*** Begin section ***
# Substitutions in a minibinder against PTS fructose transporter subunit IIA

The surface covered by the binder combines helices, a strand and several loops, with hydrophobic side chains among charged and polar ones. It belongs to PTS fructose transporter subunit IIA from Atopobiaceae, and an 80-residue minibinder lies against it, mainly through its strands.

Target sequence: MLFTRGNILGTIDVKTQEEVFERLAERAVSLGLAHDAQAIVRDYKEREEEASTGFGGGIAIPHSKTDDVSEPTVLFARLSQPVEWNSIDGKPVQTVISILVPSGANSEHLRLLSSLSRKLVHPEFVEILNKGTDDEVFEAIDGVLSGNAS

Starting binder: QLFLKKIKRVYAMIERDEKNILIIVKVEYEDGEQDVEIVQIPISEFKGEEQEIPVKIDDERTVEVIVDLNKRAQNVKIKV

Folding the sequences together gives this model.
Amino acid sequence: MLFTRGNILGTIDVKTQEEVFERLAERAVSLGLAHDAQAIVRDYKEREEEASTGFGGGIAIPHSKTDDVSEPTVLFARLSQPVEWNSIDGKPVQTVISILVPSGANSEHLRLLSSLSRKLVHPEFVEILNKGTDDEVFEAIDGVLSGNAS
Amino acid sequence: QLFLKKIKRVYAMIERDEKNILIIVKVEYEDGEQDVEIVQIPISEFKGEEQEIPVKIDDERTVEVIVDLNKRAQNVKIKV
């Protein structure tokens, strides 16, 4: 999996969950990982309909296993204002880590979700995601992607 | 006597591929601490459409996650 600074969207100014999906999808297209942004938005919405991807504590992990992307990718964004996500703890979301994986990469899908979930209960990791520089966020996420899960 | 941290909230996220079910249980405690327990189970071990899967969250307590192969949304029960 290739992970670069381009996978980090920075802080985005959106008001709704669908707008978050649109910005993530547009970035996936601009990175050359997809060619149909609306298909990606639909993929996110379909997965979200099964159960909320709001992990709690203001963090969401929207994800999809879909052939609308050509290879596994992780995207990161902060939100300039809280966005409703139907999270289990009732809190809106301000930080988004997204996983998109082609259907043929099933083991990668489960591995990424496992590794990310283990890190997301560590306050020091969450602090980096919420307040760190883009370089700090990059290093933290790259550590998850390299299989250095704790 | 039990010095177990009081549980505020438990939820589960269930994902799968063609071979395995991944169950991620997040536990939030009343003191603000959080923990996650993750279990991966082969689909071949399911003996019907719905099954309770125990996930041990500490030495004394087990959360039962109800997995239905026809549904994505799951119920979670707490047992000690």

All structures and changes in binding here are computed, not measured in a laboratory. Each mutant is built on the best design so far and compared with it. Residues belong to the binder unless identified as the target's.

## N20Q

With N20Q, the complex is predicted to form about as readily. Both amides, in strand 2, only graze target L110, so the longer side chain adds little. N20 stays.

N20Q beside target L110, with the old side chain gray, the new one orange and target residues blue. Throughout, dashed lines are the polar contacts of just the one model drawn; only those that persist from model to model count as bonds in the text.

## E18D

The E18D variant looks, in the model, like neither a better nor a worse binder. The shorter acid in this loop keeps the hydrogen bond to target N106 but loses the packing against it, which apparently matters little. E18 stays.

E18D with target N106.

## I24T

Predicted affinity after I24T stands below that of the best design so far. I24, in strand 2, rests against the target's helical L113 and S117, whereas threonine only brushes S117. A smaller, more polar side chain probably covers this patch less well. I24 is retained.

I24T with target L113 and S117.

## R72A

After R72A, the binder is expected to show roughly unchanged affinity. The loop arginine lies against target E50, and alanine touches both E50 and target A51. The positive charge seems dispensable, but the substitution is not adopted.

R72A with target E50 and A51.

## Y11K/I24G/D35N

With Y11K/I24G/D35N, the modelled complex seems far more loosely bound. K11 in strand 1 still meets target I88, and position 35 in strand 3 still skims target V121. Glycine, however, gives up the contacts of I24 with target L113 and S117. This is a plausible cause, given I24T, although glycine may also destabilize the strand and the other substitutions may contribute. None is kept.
*** End section ***
▸ Your task: Take the line containing "## Y11K/I24G/D35N" and every line after it up to the last line of the listing, and output them exactly, with nothing else.

▸ Answer section:
## Y11K/I24G/D35N

With Y11K/I24G/D35N, the modelled complex seems far more loosely bound. K11 in strand 1 still meets target I88, and position 35 in strand 3 still skims target V121. Glycine, however, gives up the contacts of I24 with target L113 and S117. This is a plausible cause, given I24T, although glycine may also destabilize the strand and the other substitutions may contribute. None is kept.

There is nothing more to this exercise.